Of those, only 18.9 per cent were units – down from 39.6 per cent in March 2020.

Treasurer Jim Chalmers delivered a raft of cost of living programs in the 2023 federal budget. Picture: Martin Ollman

The number of houses likewise fell from 37 per cent to just 13.6 per cent.

Regional Victoria also suffered a slump of more than 40 per cent, with low-cost rentals plummeting from 76 per cent in March 2020.

Of the nation’s capitals, the ACT had the worst low-cost rental availability with just 1.83 per cent of available properties being sub-$400/week.

That number had fallen by two-thirds from the already-low 9.81 per cent figure recorded in March 2020.

Darwin likewise recorded only 8.74 per cent of rentals being under $400, down from 43.9 per cent in March 2020.

In Hobart, the rate of low-cost rentals fell from 32.7 per cent to 9.8 per cent, while in Perth the rate fell from 59 per cent to 8.1 per cent.

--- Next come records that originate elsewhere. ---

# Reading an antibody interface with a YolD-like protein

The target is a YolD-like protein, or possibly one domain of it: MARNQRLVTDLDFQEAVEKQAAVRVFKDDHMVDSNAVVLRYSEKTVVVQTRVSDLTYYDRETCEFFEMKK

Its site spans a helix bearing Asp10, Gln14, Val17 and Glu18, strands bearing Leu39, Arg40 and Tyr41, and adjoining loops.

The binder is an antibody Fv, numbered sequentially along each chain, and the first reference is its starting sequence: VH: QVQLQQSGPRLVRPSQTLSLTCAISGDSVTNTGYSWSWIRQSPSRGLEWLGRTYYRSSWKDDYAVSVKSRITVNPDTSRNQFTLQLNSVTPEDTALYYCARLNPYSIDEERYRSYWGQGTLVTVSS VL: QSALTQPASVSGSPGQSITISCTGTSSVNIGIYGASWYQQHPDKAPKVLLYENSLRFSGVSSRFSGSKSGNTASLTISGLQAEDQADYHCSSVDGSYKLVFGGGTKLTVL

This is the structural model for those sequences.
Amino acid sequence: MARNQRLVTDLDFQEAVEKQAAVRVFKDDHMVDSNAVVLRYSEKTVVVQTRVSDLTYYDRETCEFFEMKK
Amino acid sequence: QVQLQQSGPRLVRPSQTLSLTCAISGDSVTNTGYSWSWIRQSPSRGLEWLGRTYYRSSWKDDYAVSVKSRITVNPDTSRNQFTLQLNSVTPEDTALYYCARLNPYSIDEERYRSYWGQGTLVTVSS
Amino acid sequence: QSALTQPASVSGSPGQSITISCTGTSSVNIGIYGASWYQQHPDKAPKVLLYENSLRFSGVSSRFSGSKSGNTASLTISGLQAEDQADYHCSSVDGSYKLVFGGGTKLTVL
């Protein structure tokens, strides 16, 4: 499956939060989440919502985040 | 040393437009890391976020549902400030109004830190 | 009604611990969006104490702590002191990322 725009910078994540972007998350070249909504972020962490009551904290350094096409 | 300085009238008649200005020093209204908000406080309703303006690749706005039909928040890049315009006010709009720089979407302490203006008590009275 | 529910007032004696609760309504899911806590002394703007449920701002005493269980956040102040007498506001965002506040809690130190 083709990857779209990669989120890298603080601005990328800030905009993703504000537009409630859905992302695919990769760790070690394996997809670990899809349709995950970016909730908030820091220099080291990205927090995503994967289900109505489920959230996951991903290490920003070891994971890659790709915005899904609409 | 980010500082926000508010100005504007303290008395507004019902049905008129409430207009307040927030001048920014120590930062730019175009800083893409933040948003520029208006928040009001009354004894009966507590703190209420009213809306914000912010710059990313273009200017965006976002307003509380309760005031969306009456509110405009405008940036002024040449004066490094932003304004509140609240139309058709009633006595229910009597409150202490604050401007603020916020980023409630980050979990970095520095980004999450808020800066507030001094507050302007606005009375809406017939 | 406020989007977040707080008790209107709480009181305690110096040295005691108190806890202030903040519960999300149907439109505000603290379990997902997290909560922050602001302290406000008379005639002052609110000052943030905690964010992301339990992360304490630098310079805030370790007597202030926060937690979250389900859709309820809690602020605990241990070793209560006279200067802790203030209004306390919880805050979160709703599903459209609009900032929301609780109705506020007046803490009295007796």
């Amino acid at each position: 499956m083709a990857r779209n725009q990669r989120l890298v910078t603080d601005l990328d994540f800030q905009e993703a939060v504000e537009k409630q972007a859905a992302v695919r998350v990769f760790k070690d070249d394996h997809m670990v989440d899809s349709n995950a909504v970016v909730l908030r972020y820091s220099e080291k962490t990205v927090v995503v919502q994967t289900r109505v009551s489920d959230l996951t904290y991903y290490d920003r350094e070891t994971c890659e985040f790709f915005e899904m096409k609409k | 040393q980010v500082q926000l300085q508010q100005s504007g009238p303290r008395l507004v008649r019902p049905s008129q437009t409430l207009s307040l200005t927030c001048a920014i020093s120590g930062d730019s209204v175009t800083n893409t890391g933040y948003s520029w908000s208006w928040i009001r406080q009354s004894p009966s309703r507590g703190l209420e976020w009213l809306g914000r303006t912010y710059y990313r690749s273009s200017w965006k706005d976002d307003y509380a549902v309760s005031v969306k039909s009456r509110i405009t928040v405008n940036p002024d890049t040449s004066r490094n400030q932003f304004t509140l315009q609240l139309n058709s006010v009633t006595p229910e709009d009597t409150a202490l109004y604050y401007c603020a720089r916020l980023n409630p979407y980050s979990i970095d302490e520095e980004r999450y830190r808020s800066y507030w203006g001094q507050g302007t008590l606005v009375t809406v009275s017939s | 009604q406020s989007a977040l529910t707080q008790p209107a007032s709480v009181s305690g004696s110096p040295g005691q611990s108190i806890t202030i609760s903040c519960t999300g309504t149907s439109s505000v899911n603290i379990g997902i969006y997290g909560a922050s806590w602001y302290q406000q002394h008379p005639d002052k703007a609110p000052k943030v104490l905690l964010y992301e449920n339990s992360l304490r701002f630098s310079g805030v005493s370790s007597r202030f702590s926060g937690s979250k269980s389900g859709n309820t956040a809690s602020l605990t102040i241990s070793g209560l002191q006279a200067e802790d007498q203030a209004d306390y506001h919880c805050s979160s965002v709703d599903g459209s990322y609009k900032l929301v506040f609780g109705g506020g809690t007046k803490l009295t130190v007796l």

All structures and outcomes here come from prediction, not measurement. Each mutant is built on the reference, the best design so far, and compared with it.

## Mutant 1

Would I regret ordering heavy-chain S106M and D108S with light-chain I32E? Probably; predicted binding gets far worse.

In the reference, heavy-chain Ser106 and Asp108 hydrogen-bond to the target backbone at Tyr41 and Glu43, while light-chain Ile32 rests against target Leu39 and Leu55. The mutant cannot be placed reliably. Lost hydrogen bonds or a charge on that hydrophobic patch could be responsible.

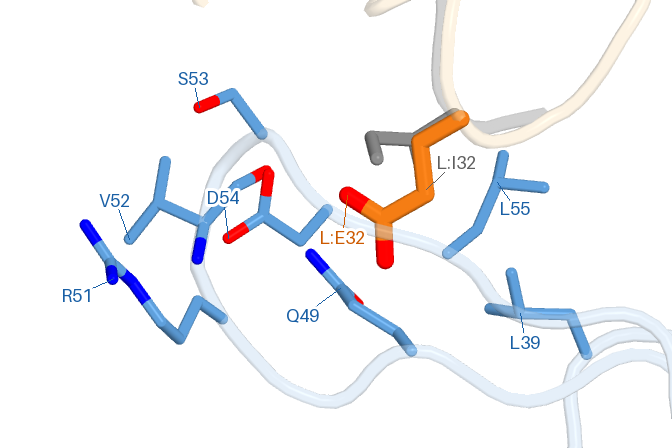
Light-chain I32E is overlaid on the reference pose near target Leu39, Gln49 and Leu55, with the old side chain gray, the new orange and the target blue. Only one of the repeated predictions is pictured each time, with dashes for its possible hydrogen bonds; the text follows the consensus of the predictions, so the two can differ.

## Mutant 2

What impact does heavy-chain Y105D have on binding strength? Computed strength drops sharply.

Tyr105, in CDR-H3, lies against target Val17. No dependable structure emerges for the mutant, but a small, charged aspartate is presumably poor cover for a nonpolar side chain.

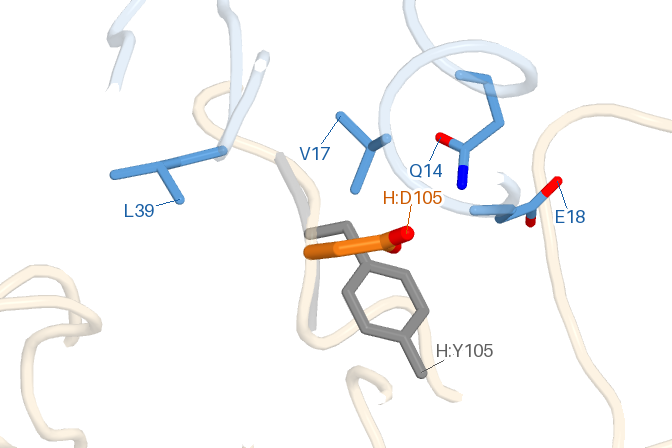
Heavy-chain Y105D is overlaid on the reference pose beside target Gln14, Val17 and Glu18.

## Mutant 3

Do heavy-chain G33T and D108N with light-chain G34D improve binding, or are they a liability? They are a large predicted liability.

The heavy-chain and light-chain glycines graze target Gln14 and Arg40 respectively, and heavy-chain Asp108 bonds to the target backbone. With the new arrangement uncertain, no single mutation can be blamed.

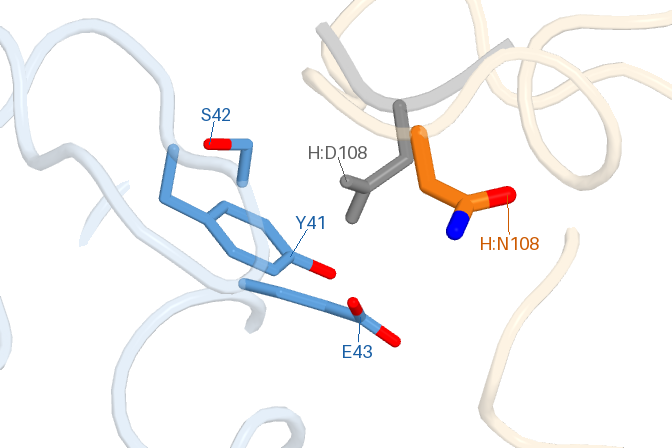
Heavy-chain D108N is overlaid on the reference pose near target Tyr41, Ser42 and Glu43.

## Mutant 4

South Australia recorded a similar shift, with Adelaide recording a drop from about 60 per cent to just shy of 21.9 per cent.

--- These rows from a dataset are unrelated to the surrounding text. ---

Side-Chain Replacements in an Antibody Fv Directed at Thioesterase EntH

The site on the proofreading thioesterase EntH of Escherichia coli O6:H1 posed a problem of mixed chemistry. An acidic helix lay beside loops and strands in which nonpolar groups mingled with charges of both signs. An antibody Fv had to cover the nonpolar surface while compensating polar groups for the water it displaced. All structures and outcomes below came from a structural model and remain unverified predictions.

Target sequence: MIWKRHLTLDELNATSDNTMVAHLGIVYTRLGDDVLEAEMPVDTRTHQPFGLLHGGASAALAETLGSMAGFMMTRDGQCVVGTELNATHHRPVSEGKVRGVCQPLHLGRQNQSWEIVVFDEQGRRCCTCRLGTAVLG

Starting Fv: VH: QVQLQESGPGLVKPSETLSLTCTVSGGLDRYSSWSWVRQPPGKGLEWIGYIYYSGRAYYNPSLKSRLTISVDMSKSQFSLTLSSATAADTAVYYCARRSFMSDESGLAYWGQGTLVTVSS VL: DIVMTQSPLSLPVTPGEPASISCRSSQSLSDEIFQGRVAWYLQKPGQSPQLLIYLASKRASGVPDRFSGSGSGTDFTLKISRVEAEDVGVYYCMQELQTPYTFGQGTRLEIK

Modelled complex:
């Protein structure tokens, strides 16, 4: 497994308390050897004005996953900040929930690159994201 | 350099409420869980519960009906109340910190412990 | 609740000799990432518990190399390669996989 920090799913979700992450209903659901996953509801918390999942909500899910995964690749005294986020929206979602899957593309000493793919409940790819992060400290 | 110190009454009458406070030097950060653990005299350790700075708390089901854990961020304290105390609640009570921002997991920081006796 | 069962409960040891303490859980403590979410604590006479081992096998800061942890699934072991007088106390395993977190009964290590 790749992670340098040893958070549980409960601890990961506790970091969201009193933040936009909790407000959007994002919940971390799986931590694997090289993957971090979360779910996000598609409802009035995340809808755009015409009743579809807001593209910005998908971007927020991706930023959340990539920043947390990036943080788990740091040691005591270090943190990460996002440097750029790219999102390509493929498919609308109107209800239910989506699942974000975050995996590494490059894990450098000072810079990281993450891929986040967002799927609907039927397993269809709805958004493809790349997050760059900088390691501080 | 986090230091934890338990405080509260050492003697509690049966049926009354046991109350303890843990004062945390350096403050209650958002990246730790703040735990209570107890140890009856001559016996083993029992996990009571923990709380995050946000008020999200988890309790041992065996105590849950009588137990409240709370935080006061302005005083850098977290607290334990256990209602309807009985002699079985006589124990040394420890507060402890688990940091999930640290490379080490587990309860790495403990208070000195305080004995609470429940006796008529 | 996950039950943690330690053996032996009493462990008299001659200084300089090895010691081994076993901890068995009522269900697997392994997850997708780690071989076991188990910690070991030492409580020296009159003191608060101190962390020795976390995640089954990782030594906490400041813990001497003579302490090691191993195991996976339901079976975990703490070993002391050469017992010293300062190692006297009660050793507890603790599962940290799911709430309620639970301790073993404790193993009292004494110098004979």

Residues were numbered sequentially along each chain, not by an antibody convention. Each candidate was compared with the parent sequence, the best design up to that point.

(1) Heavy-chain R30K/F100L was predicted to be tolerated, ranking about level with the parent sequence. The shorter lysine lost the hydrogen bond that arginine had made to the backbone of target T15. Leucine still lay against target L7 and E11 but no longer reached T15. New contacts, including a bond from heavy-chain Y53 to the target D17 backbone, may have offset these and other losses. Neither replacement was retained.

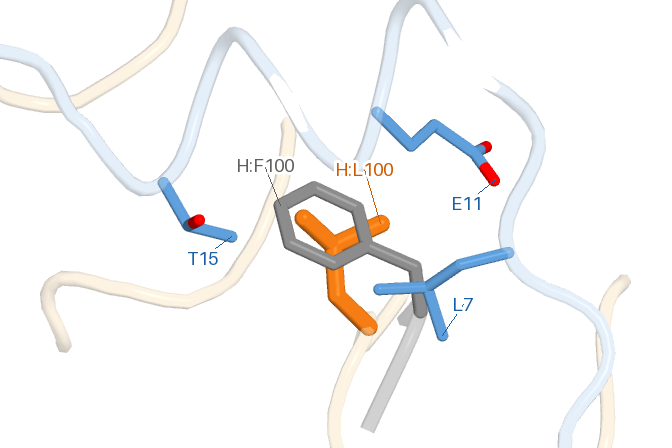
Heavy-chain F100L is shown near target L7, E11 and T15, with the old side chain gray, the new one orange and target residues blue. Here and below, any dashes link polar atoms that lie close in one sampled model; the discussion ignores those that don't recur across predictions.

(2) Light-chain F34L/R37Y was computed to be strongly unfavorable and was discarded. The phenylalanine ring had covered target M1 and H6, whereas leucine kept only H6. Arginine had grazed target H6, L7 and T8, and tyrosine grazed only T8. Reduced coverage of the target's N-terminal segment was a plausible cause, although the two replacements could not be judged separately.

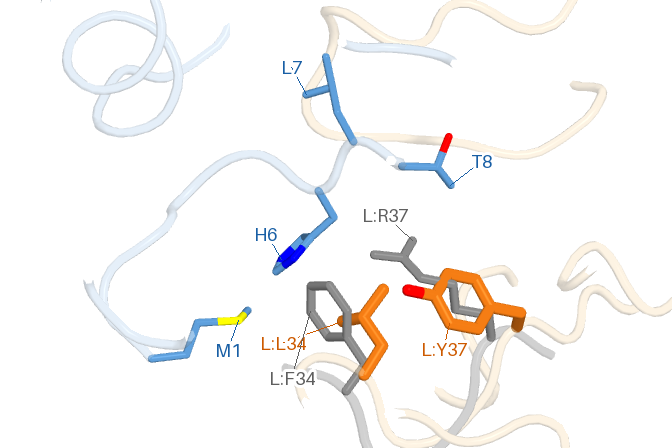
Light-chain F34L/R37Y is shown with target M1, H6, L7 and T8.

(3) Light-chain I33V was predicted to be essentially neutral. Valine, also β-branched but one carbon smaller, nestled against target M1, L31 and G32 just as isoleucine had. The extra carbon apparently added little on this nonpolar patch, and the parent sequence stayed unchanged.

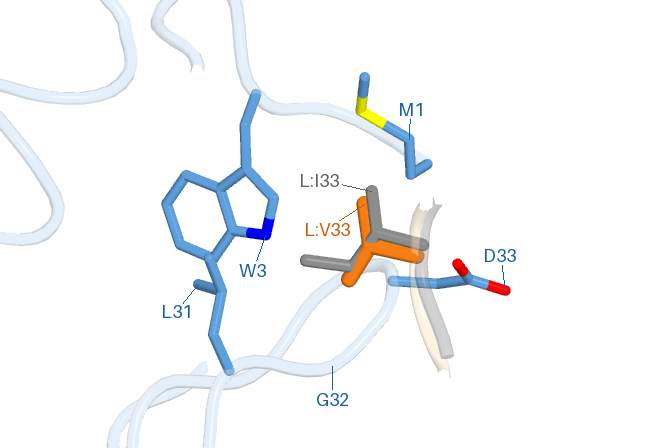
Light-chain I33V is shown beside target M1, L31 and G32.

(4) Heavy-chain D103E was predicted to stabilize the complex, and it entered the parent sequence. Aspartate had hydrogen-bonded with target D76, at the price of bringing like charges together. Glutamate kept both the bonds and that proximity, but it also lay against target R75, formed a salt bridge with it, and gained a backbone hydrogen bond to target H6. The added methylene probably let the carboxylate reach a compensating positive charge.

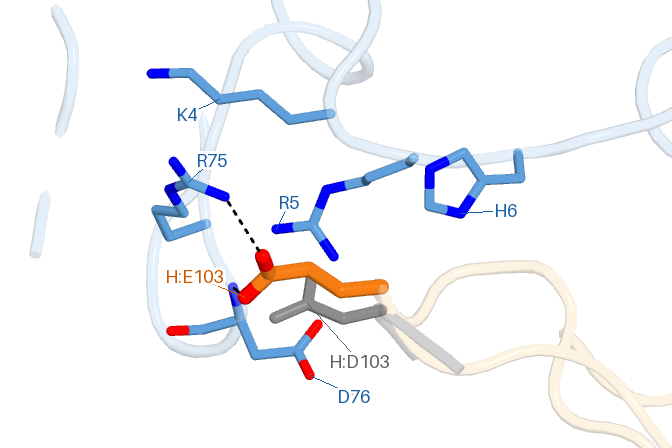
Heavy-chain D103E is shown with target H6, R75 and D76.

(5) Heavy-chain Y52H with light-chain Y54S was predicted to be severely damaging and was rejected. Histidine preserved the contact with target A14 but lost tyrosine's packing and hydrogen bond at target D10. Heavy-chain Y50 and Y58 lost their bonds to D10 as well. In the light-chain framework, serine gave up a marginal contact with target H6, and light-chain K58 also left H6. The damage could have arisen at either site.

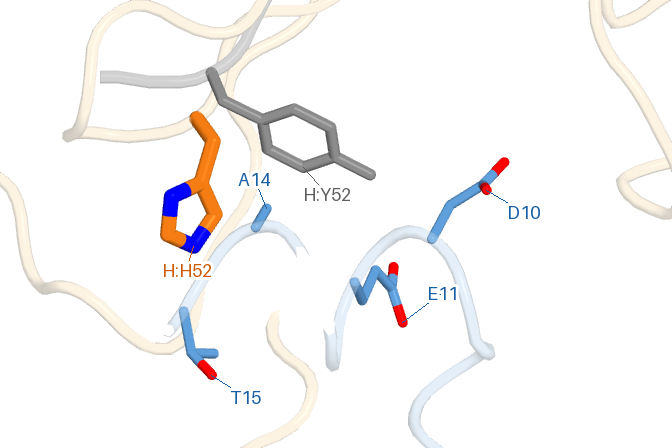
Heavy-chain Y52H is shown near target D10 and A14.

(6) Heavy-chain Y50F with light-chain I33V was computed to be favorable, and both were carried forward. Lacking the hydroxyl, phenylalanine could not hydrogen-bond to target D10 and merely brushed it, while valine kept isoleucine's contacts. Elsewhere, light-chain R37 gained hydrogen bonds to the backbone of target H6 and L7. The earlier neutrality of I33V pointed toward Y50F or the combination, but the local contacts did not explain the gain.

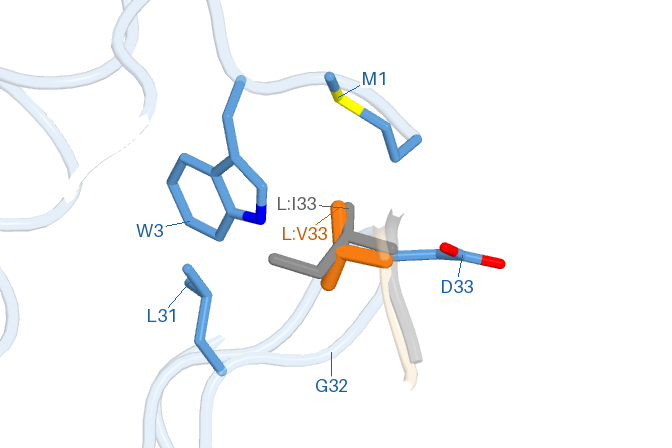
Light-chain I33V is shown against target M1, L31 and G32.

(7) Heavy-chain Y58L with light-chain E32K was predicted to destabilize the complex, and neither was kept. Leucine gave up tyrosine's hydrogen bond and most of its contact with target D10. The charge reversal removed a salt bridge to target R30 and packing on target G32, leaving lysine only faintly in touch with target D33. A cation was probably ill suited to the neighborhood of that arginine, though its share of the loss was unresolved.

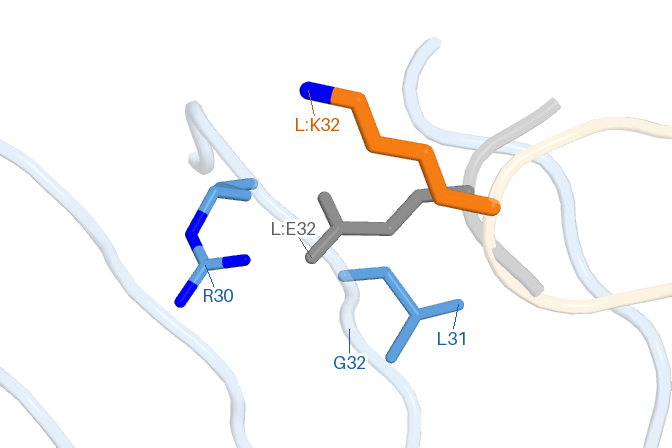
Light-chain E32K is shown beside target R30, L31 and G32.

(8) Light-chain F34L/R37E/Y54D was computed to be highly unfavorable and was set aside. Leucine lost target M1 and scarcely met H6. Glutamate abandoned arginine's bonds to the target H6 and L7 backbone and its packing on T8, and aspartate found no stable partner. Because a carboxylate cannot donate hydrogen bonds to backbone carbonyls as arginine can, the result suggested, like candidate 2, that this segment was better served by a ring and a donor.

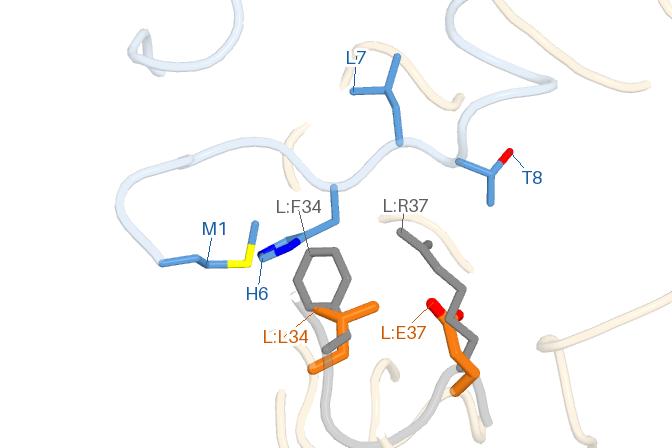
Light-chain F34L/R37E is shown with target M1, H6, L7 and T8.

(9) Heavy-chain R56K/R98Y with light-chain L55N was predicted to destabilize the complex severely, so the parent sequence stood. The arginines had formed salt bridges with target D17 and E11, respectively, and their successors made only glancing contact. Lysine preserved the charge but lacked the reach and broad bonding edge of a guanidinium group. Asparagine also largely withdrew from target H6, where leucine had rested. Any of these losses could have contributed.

In total, Australia’s low-cost rentals fell from about 42 per cent to 16.9 per cent, while low-cost rentals in regional Australia slipped from 57.6 per cent to 26.6 per cent.

The new data comes as leaders warn that failure to address the housing crisis in regional areas could have a serious economic impact.

Independent Indi MP Helen Haines, Real Estate Institute of Australia chief executive Anna Neelagama and Anglicare executive director Kasy Chambers made the warning at a National Rural Press Club address last week.

They said the dire situation in the regions – where approvals for new homes are seriously lagging behind population growth – was the result of a lack of political will, poor policy making and market failure.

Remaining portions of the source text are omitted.